▸ Exercise
Compute how many lines in the entries below include the string "aspartate". Only the number is wanted.

>>>

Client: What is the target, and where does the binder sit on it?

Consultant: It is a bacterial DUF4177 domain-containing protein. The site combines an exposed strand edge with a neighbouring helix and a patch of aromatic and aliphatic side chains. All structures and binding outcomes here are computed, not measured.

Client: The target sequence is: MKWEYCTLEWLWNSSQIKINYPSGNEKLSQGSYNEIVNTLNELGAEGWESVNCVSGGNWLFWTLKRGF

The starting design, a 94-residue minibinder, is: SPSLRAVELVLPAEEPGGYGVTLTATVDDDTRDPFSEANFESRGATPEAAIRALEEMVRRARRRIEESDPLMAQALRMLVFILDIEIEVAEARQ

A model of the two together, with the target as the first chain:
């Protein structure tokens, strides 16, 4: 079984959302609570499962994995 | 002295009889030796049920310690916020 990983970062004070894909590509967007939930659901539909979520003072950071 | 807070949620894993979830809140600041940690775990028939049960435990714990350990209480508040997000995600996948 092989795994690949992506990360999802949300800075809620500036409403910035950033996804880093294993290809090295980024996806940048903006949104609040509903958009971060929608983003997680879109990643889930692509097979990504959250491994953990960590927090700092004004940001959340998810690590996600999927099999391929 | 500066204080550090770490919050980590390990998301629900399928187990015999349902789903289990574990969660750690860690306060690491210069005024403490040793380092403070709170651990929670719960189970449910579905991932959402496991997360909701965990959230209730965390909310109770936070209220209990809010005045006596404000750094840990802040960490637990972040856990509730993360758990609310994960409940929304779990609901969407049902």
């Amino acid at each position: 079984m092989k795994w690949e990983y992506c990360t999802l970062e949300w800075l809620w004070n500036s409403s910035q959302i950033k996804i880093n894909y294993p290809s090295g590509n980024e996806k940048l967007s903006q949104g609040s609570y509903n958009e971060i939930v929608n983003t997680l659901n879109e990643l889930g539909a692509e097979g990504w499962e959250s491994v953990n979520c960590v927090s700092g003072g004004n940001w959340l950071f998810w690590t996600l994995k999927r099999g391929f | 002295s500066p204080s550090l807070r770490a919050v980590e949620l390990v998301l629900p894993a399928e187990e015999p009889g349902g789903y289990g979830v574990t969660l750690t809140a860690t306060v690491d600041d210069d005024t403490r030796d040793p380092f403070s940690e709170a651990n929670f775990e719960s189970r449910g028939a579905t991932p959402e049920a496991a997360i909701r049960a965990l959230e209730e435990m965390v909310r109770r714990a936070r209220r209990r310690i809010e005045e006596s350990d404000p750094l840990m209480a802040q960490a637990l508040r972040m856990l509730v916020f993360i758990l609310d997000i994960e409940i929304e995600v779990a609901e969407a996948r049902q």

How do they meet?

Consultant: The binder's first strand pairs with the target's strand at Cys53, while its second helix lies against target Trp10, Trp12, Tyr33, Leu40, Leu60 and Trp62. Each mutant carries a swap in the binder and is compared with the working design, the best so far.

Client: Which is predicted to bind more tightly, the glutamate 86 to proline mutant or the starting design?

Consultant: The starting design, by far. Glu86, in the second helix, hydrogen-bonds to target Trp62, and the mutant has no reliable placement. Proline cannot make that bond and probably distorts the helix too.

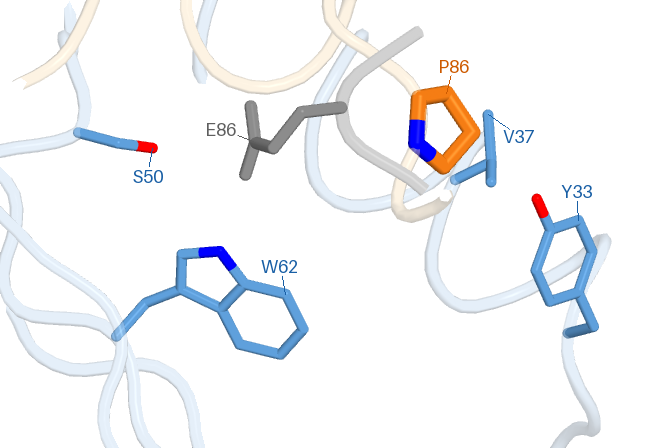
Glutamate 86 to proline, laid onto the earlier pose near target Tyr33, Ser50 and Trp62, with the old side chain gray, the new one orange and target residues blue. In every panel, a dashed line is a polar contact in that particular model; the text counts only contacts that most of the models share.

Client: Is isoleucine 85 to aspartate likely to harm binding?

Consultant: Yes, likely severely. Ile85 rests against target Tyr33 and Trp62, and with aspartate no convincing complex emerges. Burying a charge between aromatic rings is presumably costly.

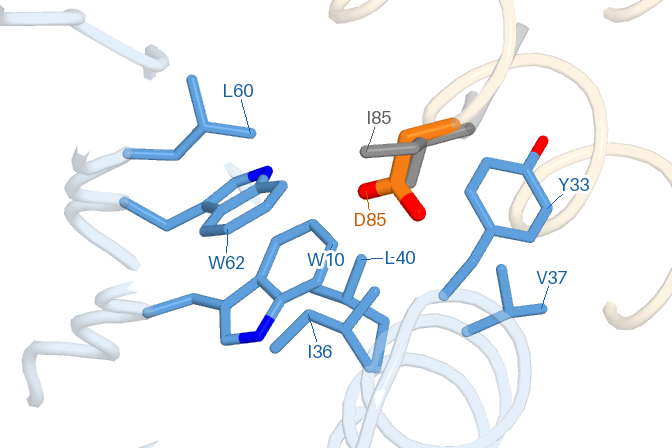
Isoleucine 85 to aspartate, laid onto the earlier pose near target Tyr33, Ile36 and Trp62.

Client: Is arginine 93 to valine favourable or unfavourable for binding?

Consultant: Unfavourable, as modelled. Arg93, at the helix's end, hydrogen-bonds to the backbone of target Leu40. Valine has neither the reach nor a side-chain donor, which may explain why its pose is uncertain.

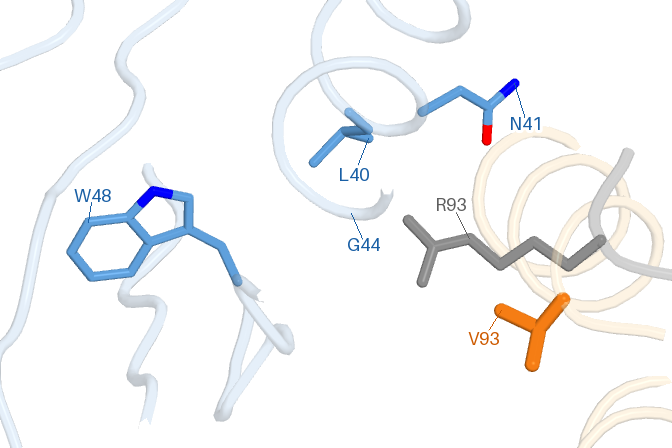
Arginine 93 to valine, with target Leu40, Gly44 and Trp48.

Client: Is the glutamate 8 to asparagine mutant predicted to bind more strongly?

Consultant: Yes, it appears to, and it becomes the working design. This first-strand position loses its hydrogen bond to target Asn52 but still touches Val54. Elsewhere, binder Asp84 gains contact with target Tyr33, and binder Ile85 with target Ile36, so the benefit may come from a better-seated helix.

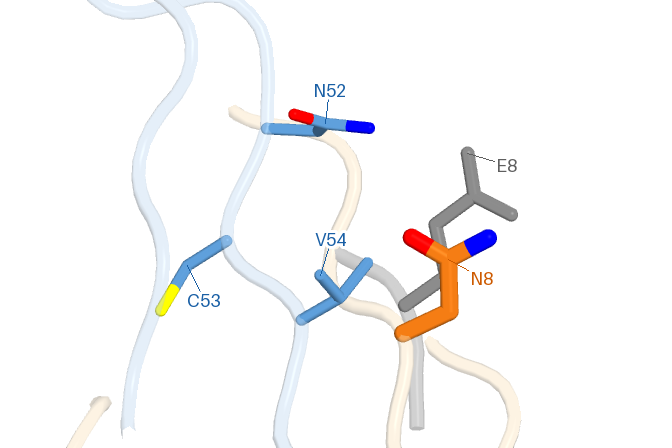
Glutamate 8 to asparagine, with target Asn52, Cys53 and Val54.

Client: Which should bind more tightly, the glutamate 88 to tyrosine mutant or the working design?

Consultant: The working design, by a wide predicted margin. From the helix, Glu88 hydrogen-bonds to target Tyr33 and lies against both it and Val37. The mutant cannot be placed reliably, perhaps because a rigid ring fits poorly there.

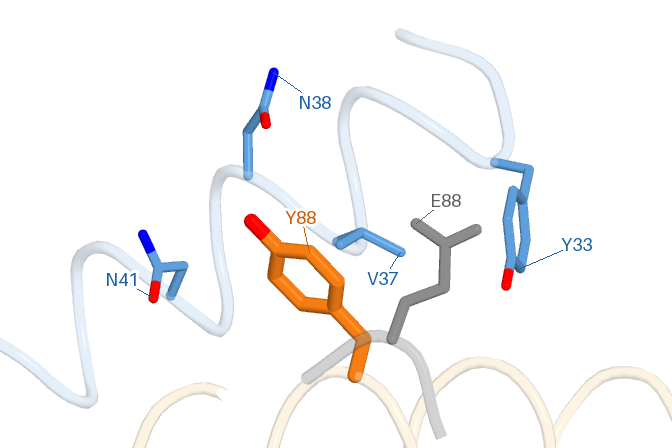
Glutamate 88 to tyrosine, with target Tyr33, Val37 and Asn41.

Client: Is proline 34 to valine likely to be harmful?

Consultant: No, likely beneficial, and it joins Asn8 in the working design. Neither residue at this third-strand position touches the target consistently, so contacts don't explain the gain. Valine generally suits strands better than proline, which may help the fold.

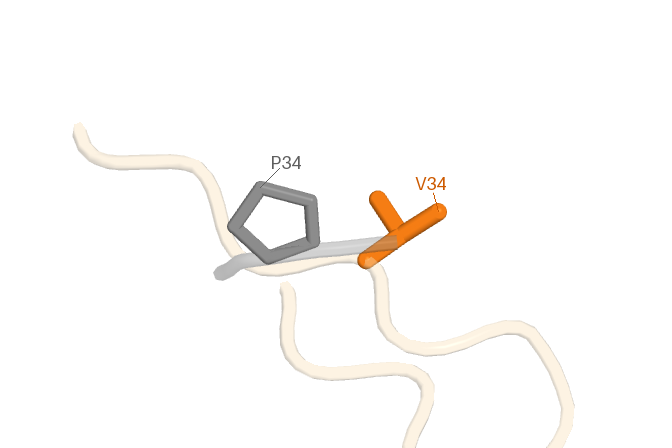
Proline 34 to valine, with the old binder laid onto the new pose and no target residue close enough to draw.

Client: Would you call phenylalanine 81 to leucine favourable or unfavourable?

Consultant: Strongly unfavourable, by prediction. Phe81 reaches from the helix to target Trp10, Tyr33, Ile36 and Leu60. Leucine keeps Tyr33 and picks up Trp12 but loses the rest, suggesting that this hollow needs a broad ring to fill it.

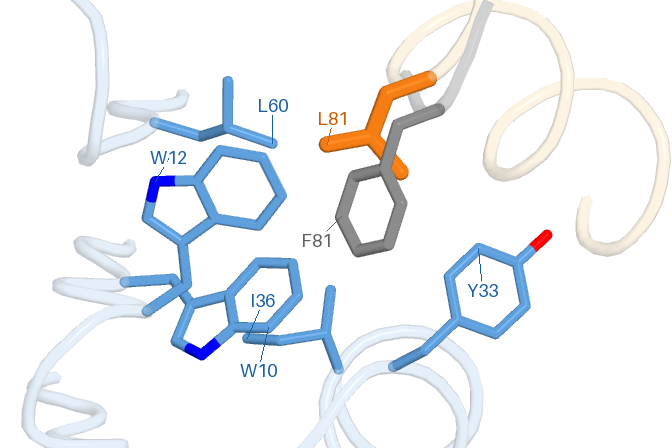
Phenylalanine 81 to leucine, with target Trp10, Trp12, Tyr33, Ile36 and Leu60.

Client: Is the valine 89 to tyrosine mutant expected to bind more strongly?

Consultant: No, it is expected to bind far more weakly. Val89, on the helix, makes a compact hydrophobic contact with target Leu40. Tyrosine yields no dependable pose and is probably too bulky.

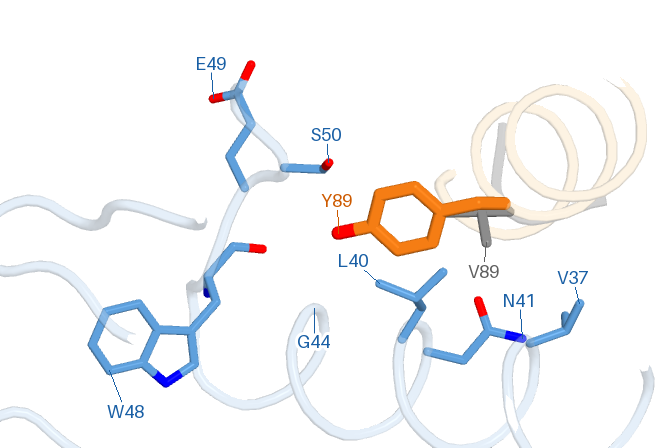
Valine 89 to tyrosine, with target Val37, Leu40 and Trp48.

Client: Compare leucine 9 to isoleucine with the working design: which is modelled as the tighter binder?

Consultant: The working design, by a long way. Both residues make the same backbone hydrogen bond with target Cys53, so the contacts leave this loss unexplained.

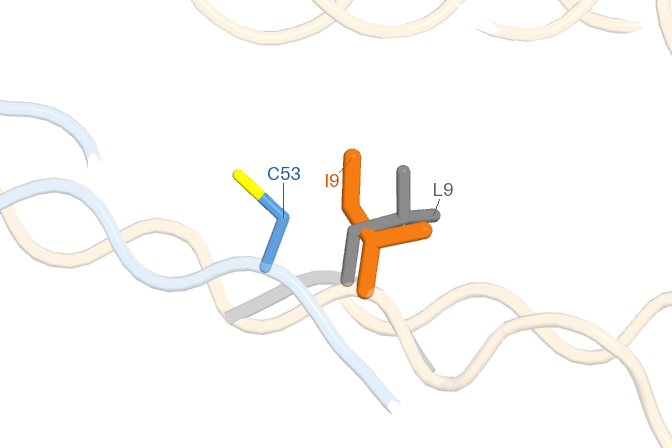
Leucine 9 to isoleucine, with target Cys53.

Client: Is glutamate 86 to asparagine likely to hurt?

<<<

▸ Answer space
3